De las fronteras, del nacionalismo y de sus peligros, vistos con ironía y acidez, trata –entre otras cosas– la última novela del escritor y viajero Pedro Sorela, Banderas de agua (FronteraD). Una novela original y a contracorriente ya desde el momento previo a su publicación como libro de papel, pues los lectores pudimos leerla por entregas –recuperando la saludable tradición de los escritores decimonónicos para la era de Internet– en una revista de referencia en el periodismo digital, FronteraD.
“Un día los tiburones decidieron establecer fronteras en el mar”, así comienza esta historia alegórica protagonizada por los habitantes del mar, como una ocurrencia, pues al fin y al cabo eso es lo que son las fronteras, meras ocurrencias. La decisión de los tiburones conlleva otras decisiones sobre las que ni siquiera habían pensado los escualos (cómo controlar las fronteras, quién podrá pasar y quién no, por ejemplo), que acaban derivando en otro invento: la construcción de una identidad, de una nación, con un himno que ensalce la vuelta a la tribu y poetas que canten al pasado heroico, aunque no exista tal cosa. Y para convencer a los demás, aparte de por su evidente superioridad militar, los tiburones habrán de tirar, cómo no, de demagogia y persuasión. Un delfín (su bondad es un signo de inteligencia), un cangrejo (su grito no se oye), una gamba (“las gambas son una especie sufrida gracias a su carácter casi traslúcido, que deja pasar el agobio y las penas, y aguantan mucho») y un tiburón alfombra (el más desclasado de los tiburones, que va por la vida con “la vieja melancolía de los feos, que es la más antigua de todas”) serán algunos de los héroes que se opondrán a la autoridad de los tiburones y a su idea absurda de establecer fronteras en el mar.

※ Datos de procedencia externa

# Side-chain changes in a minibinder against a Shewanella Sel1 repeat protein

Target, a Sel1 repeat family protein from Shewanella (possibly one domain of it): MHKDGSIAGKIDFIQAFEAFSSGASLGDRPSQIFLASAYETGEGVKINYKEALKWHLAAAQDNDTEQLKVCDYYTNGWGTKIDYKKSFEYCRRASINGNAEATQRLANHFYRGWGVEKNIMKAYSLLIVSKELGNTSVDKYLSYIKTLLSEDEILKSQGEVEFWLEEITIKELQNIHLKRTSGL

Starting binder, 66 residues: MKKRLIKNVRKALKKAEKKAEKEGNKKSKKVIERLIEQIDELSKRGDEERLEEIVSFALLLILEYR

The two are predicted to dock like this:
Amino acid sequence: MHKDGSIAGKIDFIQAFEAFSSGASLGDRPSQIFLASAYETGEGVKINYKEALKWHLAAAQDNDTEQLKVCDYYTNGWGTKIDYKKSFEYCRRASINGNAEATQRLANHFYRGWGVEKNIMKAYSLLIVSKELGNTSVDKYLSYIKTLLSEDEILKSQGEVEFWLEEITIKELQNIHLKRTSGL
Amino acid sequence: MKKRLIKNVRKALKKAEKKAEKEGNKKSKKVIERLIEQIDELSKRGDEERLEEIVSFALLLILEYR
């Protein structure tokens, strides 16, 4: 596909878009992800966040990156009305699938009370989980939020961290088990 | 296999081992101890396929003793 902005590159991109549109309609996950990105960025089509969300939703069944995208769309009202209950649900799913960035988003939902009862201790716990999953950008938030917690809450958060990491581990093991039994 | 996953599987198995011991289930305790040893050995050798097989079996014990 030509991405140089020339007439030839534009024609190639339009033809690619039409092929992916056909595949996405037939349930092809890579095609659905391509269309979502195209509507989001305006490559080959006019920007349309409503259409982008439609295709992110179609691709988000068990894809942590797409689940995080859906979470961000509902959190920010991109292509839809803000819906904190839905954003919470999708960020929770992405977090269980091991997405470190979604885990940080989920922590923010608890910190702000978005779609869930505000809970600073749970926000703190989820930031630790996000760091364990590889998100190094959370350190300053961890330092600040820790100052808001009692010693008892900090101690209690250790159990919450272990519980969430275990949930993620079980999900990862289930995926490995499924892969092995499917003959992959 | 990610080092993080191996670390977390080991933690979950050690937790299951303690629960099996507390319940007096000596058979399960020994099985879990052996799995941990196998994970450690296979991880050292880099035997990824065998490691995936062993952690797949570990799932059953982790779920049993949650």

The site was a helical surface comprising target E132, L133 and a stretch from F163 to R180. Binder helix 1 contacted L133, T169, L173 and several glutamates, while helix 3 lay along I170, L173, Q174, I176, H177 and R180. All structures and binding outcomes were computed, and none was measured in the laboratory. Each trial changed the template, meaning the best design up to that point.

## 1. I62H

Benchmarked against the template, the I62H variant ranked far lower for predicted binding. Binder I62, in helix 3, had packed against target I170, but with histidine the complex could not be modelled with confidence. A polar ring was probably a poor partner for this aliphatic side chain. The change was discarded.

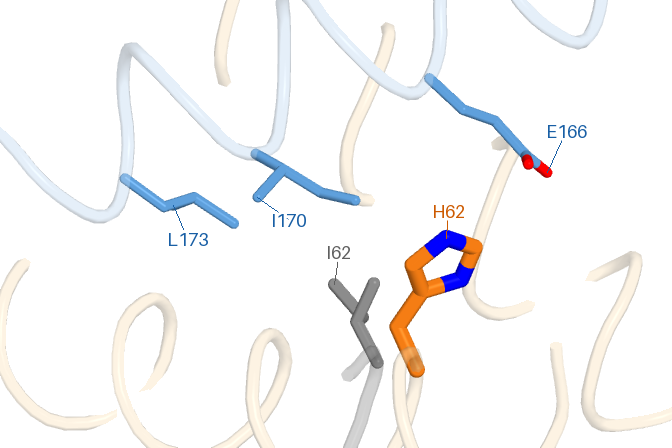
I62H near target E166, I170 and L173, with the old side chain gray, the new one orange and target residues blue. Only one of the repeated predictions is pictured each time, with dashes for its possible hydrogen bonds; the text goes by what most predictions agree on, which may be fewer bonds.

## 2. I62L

Aunque los tiburones, después de todo, no son tan malos, y tras su ingenua amenaza se esconde una aun mayor. “En realidad, igual que los tiburones detestan a los delfines porque no soportan la superioridad manifiesta de su inteligencia y alegría, los hombres han comenzado el exterminio de los tiburones. Y no porque sean de verdad peligrosos o tengan hambre de sopa, sino porque en un tiempo banal como tal vez ningún otro del pasado, no soportan su elegancia, sin duda indestructible y que sugiere la eternidad: ya dura cuatrocientos millones de años”.
Banderas de agua bebe de la misma fuente que Rebelión en la granja de Orwell. Ambas son una sátira en contra del autoritarismo y un canto a la libertad. Tienen esa rara y extraordinaria cualidad de algunas obras que pueden leerse tanto por los niños como por los lectores más avezados. La prosa limpia, ágil y juguetona de Sorela, llena de matices y de humor, también de ternura, nos regala una historia divertida, una mirada crítica del mundo en el que vivimos y en la que podemos reconocernos.
Pena que los suplementos literarios no le hayan prestado la suficiente atención a una novela que habla de nuestro tiempo, que no dejará indiferente a quien la lea, que dejará al lector con ese sabor agridulce de las buenas historias que nos permiten mirar lo que hay al otro lado del espejo, aunque sea tenebroso, con una sonrisa.